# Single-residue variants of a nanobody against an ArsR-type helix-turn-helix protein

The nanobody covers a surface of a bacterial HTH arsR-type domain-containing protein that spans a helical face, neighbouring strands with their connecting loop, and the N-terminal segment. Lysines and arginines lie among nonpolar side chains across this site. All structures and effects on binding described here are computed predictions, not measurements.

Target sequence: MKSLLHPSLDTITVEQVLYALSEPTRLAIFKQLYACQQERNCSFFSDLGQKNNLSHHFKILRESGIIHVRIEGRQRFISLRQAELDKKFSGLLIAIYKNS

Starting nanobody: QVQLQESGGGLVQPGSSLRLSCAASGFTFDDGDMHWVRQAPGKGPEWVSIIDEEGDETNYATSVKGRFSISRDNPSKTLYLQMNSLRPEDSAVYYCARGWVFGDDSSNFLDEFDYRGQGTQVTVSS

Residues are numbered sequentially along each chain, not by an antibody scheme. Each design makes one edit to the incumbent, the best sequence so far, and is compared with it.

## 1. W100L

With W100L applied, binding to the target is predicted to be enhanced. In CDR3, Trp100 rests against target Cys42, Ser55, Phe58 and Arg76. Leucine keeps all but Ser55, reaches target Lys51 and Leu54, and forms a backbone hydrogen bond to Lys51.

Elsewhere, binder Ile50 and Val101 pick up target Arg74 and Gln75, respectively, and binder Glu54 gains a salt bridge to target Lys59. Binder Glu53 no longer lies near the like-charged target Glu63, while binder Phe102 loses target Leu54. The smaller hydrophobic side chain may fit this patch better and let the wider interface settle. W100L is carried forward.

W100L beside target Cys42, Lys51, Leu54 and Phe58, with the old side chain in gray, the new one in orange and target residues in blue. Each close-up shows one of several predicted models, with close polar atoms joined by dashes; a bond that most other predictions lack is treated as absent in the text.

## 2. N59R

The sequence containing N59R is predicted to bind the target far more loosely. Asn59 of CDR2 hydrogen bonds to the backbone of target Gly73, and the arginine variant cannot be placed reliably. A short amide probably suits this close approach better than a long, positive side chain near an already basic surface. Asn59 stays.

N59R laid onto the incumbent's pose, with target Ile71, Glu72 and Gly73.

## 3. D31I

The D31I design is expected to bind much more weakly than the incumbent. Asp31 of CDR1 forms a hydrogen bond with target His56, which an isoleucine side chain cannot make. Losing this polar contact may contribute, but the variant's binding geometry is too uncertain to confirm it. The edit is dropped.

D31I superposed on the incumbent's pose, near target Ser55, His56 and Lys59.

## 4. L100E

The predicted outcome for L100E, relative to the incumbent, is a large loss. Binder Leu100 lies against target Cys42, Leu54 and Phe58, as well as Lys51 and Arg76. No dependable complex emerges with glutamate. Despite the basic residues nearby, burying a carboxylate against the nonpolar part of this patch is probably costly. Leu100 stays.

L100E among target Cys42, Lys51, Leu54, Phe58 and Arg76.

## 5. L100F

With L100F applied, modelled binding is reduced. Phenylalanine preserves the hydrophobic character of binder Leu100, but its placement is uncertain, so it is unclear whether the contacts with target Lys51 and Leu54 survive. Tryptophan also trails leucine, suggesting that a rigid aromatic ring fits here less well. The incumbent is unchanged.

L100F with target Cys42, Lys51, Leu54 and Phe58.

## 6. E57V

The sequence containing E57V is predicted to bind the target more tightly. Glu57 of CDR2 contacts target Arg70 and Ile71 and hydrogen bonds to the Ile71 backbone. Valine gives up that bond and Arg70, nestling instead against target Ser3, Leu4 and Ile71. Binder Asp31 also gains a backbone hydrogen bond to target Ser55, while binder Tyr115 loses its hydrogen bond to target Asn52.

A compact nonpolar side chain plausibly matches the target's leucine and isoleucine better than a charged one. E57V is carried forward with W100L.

----------------------------------------

About this task – For the lines above, output exactly those from the line containing "## 1. W100L" through the line containing "With W100L applied, binding", and skip the others.

Response box –
## 1. W100L

With W100L applied, binding to the target is predicted to be enhanced. In CDR3, Trp100 rests against target Cys42, Ser55, Phe58 and Arg76. Leucine keeps all but Ser55, reaches target Lys51 and Leu54, and forms a backbone hydrogen bond to Lys51.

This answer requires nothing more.